- DESCRIPTION OF THE TASK -
I need the lines below from the one with "Tyrosine in place of H:Glu101 alters" down to the one with "Phenylalanine in place of H:Tyr54, with" reproduced exactly, both ends included, and nothing else.

- LISTED RECORDS -
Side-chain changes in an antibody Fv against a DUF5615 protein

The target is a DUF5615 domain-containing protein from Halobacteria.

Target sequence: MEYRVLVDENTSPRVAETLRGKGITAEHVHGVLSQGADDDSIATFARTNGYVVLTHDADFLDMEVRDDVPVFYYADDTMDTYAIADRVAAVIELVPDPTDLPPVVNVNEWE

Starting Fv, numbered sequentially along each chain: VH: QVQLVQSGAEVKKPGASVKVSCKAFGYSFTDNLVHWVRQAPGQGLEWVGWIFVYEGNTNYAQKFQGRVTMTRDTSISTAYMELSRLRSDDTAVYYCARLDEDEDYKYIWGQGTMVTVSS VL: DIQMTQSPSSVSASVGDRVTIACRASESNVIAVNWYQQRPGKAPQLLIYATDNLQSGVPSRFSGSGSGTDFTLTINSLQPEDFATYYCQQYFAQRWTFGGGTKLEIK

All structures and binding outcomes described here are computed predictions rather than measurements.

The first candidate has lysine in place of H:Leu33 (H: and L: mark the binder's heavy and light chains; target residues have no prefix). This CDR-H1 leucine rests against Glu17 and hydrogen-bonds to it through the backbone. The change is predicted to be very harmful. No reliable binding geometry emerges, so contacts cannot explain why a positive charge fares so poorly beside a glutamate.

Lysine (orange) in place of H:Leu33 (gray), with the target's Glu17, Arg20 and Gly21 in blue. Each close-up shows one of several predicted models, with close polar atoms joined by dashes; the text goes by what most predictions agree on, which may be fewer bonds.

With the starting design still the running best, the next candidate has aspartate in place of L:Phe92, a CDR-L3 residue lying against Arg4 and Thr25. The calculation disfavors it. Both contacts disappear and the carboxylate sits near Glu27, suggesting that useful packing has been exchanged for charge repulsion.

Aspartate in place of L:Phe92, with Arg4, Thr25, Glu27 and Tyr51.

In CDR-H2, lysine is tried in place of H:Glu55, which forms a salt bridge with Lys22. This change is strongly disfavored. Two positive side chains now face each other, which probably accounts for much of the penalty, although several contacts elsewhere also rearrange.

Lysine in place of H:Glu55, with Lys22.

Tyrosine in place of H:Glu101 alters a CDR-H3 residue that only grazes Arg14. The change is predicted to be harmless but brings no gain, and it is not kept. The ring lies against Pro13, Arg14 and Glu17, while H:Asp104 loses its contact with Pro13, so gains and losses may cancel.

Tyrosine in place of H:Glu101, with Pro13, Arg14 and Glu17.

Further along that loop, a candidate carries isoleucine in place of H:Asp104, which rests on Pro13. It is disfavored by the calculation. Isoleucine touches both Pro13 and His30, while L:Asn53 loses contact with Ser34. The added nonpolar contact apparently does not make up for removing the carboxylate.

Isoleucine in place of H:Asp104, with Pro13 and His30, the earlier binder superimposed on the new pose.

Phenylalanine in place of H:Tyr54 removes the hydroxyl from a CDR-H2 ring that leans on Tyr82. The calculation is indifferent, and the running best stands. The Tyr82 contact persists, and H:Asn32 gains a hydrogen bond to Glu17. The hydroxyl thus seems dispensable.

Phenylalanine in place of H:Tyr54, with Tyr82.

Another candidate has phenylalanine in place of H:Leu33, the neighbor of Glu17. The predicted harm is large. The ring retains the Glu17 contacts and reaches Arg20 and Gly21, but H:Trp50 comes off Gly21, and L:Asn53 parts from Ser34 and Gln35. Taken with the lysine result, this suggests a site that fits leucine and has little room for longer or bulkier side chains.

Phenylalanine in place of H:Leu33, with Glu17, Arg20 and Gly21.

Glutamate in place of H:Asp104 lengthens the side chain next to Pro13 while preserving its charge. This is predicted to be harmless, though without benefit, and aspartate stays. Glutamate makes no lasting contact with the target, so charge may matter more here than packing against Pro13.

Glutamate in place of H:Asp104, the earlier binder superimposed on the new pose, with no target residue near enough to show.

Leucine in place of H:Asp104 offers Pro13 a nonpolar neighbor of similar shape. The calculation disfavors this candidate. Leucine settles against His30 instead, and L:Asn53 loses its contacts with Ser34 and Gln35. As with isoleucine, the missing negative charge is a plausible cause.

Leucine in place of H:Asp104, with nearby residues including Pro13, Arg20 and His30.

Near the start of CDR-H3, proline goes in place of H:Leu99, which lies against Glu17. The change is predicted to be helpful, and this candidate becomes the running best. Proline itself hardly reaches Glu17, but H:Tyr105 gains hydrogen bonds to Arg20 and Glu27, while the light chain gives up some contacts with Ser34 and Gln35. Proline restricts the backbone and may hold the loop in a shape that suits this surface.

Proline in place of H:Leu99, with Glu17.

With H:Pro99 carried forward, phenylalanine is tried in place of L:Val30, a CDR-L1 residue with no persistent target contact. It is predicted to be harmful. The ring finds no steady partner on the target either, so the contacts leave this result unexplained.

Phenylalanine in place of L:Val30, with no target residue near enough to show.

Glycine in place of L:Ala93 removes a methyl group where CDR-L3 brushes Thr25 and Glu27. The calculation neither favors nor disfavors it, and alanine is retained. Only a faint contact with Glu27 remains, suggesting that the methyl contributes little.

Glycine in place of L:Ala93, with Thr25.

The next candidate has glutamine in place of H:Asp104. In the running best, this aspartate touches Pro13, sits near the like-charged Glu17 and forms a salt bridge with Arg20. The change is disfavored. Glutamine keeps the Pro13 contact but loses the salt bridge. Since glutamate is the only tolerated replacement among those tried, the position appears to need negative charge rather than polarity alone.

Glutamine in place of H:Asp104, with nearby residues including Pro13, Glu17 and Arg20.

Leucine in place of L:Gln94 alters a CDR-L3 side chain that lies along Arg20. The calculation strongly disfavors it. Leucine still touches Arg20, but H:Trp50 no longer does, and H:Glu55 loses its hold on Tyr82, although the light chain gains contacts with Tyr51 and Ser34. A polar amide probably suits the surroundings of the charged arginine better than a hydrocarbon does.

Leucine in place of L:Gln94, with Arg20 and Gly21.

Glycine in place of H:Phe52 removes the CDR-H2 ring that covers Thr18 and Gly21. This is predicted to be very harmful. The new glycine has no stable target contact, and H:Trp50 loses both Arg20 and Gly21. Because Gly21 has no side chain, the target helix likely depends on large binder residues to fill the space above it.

- RESPONSE -
Tyrosine in place of H:Glu101 alters a CDR-H3 residue that only grazes Arg14. The change is predicted to be harmless but brings no gain, and it is not kept. The ring lies against Pro13, Arg14 and Glu17, while H:Asp104 loses its contact with Pro13, so gains and losses may cancel.

Tyrosine in place of H:Glu101, with Pro13, Arg14 and Glu17.

Further along that loop, a candidate carries isoleucine in place of H:Asp104, which rests on Pro13. It is disfavored by the calculation. Isoleucine touches both Pro13 and His30, while L:Asn53 loses contact with Ser34. The added nonpolar contact apparently does not make up for removing the carboxylate.

Isoleucine in place of H:Asp104, with Pro13 and His30, the earlier binder superimposed on the new pose.

Phenylalanine in place of H:Tyr54 removes the hydroxyl from a CDR-H2 ring that leans on Tyr82. The calculation is indifferent, and the running best stands. The Tyr82 contact persists, and H:Asn32 gains a hydrogen bond to Glu17. The hydroxyl thus seems dispensable.

Phenylalanine in place of H:Tyr54, with Tyr82.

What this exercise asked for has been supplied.